Photo: Reuters
Photo: Reuters

Opinion | Pullback after Pulwama? Here’s what game theory suggests

A tit-for-tat strategy offers the best way forward to make Pakistan behave in the long run

India’s muscular riposte to Pakistan’s perfidy post-Uri, post-Pulwama has underpinnings in game theory. After the jihadi attack on the Uri army camp in 2016, India launched its “surgical strike". Last month, after a suicide bomber rammed a Central Reserve Police Force convoy and killed 40 jawans, the Indian Air Force struck a terrorist camp in Balakot deep inside Pakistan, in Khyber Pakhtunkhwa province. The exact number of fatalities in the strike does not matter as much as the message of retaliation embedded in it.

The question is, will tit for tat work in the Pakistani context? It is too early to say, and we should not be unaware of the nuclear angle to this confrontation, but game theory suggests that it should work better than any other strategy we have followed in the past. Strategies that involve turning the other cheek in response to a provocation—or responding to attacks with mere bluster—have not prompted even small changes in Pakistani behaviour. But if tit for tat is a consistent policy for India, the chances are it will deliver better results.

Tit for tat as an effective strategy originated in the 1980s when Robert Axelrod, an American political scientist and professor at the University of Michigan, held two tournaments to arrive at tentative conclusions. He wanted to check which strategy enables two rivals to choose cooperation over competition. The tournaments themselves were based on the classic Prisoner’s Dilemma situation, where two prisoners, held incommunicado separately, are offered deals to squeal on each other, with the one squealing getting a lighter sentence than the other. The optimum strategy for both prisoners is not to squeal, so that both get off lightly.
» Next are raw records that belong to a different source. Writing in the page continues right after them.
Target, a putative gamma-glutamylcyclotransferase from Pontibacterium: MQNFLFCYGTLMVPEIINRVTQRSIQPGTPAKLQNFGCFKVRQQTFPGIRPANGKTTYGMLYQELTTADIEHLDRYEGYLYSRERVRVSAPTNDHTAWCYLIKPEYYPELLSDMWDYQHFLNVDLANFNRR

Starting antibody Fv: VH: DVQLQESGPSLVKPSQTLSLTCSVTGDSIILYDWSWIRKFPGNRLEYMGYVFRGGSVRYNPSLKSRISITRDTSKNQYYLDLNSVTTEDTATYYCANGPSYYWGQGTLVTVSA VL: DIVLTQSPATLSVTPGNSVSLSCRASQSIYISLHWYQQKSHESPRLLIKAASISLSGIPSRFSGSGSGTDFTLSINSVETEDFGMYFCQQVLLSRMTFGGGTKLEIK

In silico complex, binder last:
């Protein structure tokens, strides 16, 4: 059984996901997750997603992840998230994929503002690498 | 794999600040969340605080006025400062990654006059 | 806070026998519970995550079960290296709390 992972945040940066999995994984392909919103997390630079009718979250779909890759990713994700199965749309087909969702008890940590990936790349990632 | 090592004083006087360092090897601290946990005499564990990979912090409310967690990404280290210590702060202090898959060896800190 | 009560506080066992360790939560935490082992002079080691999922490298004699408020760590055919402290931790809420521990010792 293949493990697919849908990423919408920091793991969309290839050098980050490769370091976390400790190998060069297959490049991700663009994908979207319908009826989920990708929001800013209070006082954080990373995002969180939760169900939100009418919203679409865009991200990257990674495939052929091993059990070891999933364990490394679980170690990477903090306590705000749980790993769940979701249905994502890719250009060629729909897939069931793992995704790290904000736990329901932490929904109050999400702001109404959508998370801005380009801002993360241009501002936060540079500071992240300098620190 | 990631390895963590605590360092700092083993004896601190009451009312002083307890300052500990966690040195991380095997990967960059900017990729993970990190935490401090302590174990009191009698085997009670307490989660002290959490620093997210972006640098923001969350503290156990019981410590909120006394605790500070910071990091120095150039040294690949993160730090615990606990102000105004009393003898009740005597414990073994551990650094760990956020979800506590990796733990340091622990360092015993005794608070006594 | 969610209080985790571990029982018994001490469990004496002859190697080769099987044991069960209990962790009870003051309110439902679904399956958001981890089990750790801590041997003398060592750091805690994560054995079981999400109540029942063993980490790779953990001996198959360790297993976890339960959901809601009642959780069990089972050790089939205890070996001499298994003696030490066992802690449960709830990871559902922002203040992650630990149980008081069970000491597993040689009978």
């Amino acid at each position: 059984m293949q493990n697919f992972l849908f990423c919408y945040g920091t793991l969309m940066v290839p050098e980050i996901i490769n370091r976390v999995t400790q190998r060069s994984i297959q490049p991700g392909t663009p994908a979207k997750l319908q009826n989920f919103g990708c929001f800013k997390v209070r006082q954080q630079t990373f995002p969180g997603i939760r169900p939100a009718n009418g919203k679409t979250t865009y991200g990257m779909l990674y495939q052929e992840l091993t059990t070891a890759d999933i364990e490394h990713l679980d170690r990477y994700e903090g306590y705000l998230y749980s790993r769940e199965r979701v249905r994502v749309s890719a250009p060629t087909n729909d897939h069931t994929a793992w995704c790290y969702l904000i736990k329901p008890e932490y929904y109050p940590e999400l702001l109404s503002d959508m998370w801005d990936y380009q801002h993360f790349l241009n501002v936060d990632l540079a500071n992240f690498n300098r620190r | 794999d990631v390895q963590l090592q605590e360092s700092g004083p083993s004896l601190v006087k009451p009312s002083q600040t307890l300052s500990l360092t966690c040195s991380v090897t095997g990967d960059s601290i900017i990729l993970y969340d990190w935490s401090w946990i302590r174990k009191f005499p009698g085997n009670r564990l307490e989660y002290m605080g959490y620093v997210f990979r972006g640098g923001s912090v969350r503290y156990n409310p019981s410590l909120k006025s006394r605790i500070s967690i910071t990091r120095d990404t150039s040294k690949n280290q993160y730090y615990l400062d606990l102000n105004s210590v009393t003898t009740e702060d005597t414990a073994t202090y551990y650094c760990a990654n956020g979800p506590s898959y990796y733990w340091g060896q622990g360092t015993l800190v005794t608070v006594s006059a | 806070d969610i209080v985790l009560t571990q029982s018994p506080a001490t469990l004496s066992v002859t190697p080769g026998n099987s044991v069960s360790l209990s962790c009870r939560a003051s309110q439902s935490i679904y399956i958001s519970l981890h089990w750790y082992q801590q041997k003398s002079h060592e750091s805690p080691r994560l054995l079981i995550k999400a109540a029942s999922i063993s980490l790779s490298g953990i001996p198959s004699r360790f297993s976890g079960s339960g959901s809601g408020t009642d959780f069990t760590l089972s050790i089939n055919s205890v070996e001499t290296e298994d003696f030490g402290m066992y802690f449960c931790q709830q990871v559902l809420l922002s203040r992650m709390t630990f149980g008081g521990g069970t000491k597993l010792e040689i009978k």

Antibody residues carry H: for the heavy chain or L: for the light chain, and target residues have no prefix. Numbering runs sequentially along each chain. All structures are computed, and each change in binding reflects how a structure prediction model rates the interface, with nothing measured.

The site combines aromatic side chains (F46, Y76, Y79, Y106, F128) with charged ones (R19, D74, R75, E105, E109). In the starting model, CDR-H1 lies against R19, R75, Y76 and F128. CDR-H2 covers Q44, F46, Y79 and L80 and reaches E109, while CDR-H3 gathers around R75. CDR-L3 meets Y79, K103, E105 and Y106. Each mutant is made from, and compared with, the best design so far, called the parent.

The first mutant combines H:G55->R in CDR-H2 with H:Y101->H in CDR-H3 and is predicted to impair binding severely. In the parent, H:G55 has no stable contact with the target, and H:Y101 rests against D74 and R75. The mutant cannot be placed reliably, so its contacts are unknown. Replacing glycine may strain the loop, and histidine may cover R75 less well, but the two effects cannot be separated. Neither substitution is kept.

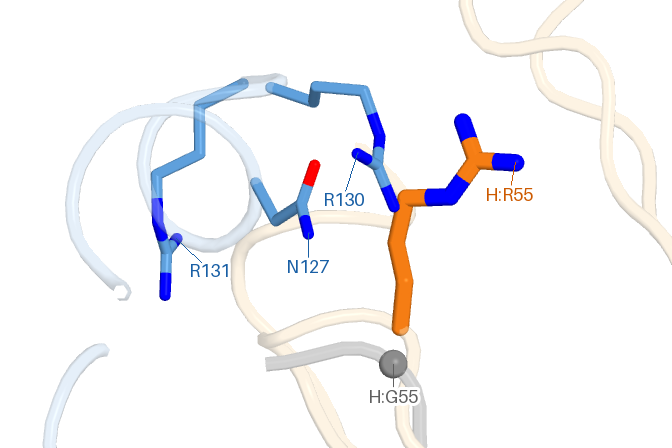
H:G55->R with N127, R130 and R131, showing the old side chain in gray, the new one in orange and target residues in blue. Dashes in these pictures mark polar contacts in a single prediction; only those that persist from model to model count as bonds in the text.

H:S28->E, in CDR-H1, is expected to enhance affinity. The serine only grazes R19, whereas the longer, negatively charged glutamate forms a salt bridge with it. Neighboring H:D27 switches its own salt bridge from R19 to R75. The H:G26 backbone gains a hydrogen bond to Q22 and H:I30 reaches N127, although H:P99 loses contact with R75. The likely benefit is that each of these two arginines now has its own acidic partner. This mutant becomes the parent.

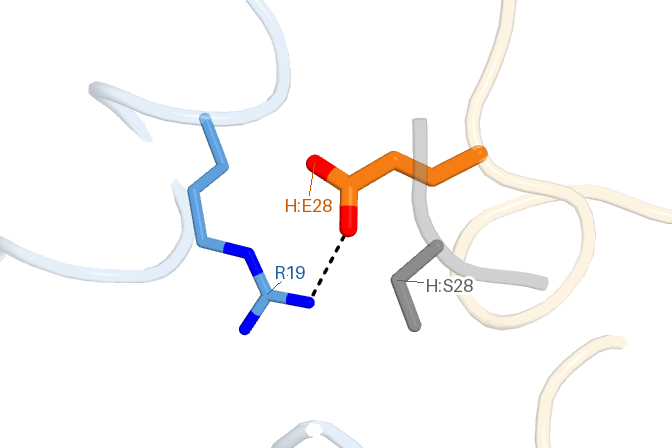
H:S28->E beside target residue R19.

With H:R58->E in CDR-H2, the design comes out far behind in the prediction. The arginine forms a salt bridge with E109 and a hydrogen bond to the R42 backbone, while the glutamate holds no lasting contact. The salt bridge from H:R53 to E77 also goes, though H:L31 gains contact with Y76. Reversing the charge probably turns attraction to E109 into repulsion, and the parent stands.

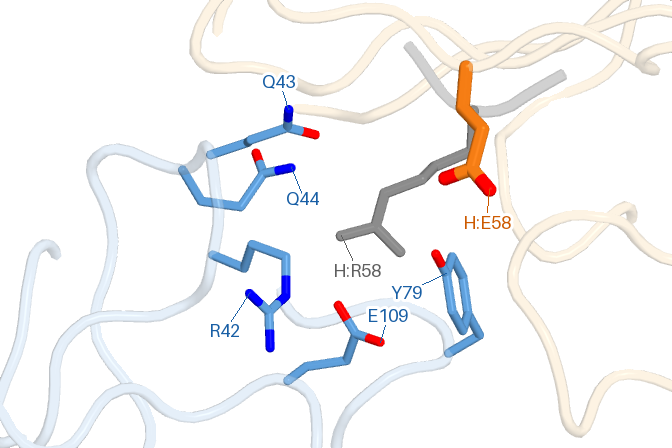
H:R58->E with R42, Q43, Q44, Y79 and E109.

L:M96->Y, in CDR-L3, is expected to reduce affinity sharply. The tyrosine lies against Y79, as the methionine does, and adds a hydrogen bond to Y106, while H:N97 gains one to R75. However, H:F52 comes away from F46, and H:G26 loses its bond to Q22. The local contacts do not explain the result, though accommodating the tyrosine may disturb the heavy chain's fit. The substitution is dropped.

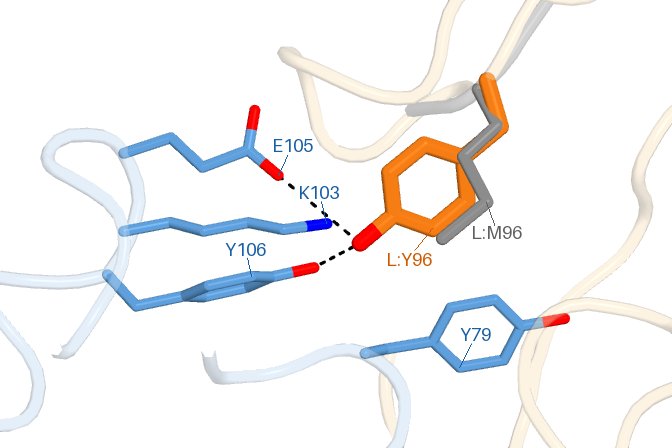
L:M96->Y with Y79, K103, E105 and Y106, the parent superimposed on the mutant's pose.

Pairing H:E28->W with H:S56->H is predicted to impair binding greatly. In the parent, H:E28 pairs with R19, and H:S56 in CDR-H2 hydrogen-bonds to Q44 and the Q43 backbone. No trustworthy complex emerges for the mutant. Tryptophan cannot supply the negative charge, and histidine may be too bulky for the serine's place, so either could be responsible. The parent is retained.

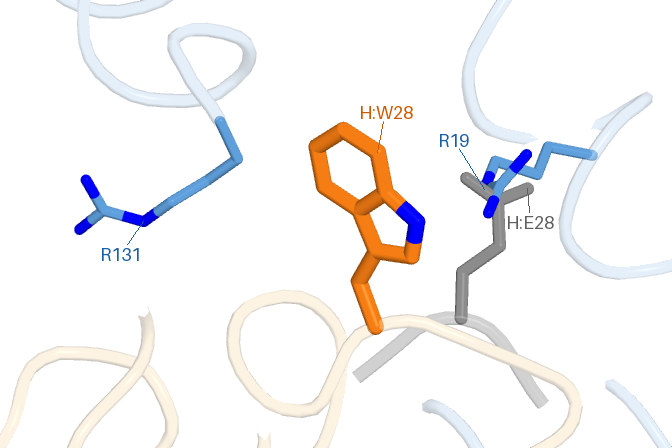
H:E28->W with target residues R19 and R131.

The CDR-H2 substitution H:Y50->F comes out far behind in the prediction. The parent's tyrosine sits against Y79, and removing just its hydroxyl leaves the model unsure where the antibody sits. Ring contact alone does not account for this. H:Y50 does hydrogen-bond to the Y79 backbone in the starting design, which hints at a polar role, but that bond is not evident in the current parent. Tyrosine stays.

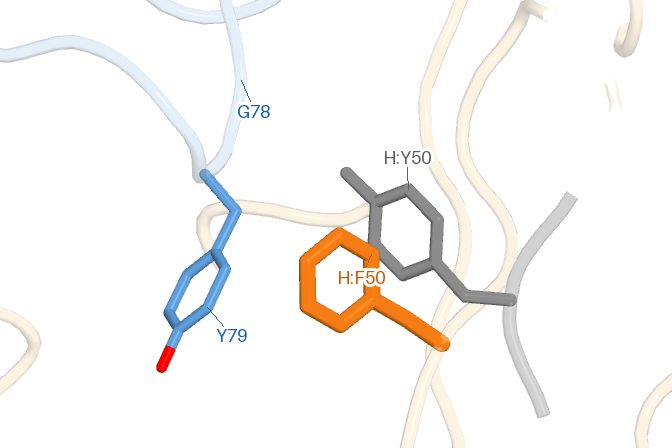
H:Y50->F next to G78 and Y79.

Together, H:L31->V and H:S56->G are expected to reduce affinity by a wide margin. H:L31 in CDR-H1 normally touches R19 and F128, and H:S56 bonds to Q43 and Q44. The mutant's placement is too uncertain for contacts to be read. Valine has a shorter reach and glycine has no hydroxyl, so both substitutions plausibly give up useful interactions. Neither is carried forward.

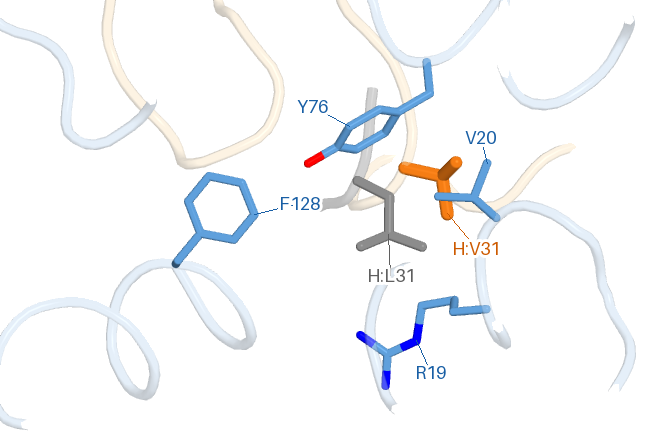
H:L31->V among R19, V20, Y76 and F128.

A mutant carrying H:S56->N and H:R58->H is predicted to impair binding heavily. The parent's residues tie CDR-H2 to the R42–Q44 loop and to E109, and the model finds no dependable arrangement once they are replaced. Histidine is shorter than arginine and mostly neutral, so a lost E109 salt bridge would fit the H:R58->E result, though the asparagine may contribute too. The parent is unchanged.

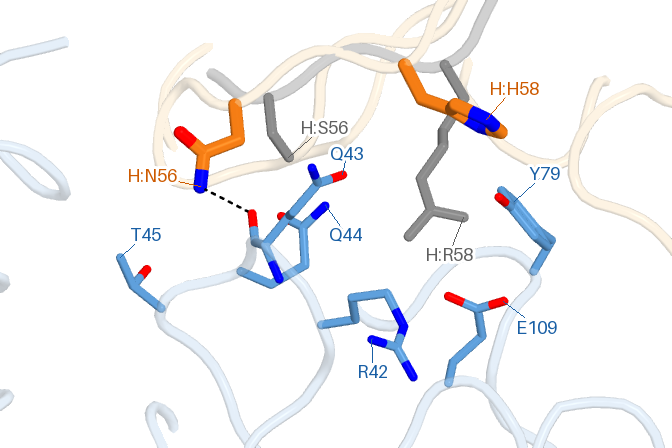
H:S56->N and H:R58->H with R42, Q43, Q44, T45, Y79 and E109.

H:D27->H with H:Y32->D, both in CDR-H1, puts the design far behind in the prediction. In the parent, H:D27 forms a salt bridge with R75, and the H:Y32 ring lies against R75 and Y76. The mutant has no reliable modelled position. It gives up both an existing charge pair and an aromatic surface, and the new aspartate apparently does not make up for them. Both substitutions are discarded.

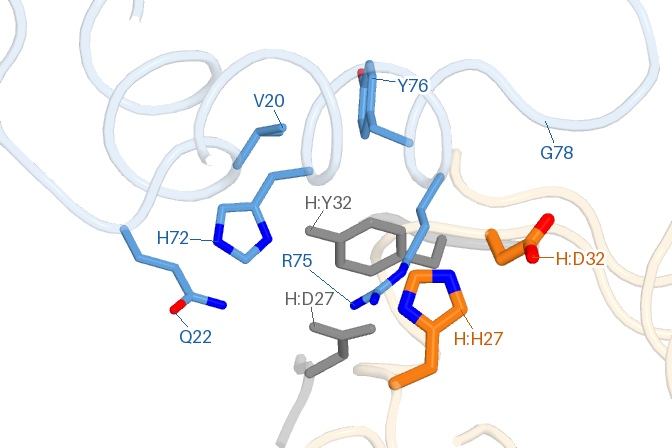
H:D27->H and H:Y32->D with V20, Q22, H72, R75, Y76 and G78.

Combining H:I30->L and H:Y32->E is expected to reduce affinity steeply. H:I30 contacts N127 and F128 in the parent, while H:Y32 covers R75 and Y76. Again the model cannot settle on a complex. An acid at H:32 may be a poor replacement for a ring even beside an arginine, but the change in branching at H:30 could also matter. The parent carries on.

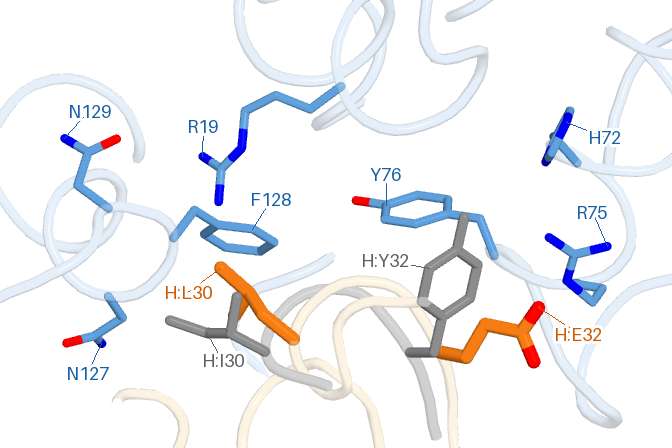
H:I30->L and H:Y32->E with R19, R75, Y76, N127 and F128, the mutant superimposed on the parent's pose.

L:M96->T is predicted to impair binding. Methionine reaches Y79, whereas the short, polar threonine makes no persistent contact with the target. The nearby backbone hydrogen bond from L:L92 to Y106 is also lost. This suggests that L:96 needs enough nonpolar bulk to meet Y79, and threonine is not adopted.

In Axelrod’s first tournament, the runaway winner was tit for tat, a strategy suggested by Ukraine-born American mathematical psychologist Anatol Rapoport. In tit for tat, each player mirrors the strategy of his rival; if he tries to hurt, you do, too; if he tries to cooperate, you do the same. Axelrod tried another tournament, where again the simple and easily understood tit-for-tat strategy scored over more sophisticated strategies. Later, Axelrod even tried tit for two tats, where you give your opponent one more chance to play fair after he cheats once, and found that this too did not deliver as good results as tit for tat, an eye for an eye. Mirroring your opponent worked best.

In the India-Pakistan context, India has been following the strategy of restraint, even non-retaliation. Under Narendra Modi, we have seen a variation of the tit-for-two-tats strategy. After the Pathankot air force station attack by the Jaish-e-Mohammed, we tried to get Pakistani cooperation in identifying who the attackers were. It was only after Uri followed that we retaliated with the surgical strike. Earlier, under the United Progressive Alliance regime, we were okay with even a tit-for-several-tats non-strategy, which failed miserably in getting Pakistan to behave better. The only lesson Pakistan learnt from our tepid response was that we have a high threshold for pain and punishment, and thus their “death-by-a-thousand-cuts" plan was working. Under Modi, this strategy is being reworked to become a true tit for tat, and if we persist with this over the long term, it should improve Pakistan’s behaviour.

There are two rules that all moral philosophers love. One is called the Golden Rule, where we do unto others what we want done unto us; the corollary, called the Silver Rule, is to not do unto others what we don’t want others to do unto us. The third is tit for tat, also called the Bronze Rule. M.K. Gandhi can be called a votary of the first two rules but not the third. His belief was an eye for an eye and a tooth for a tooth would leave the whole world blind and toothless.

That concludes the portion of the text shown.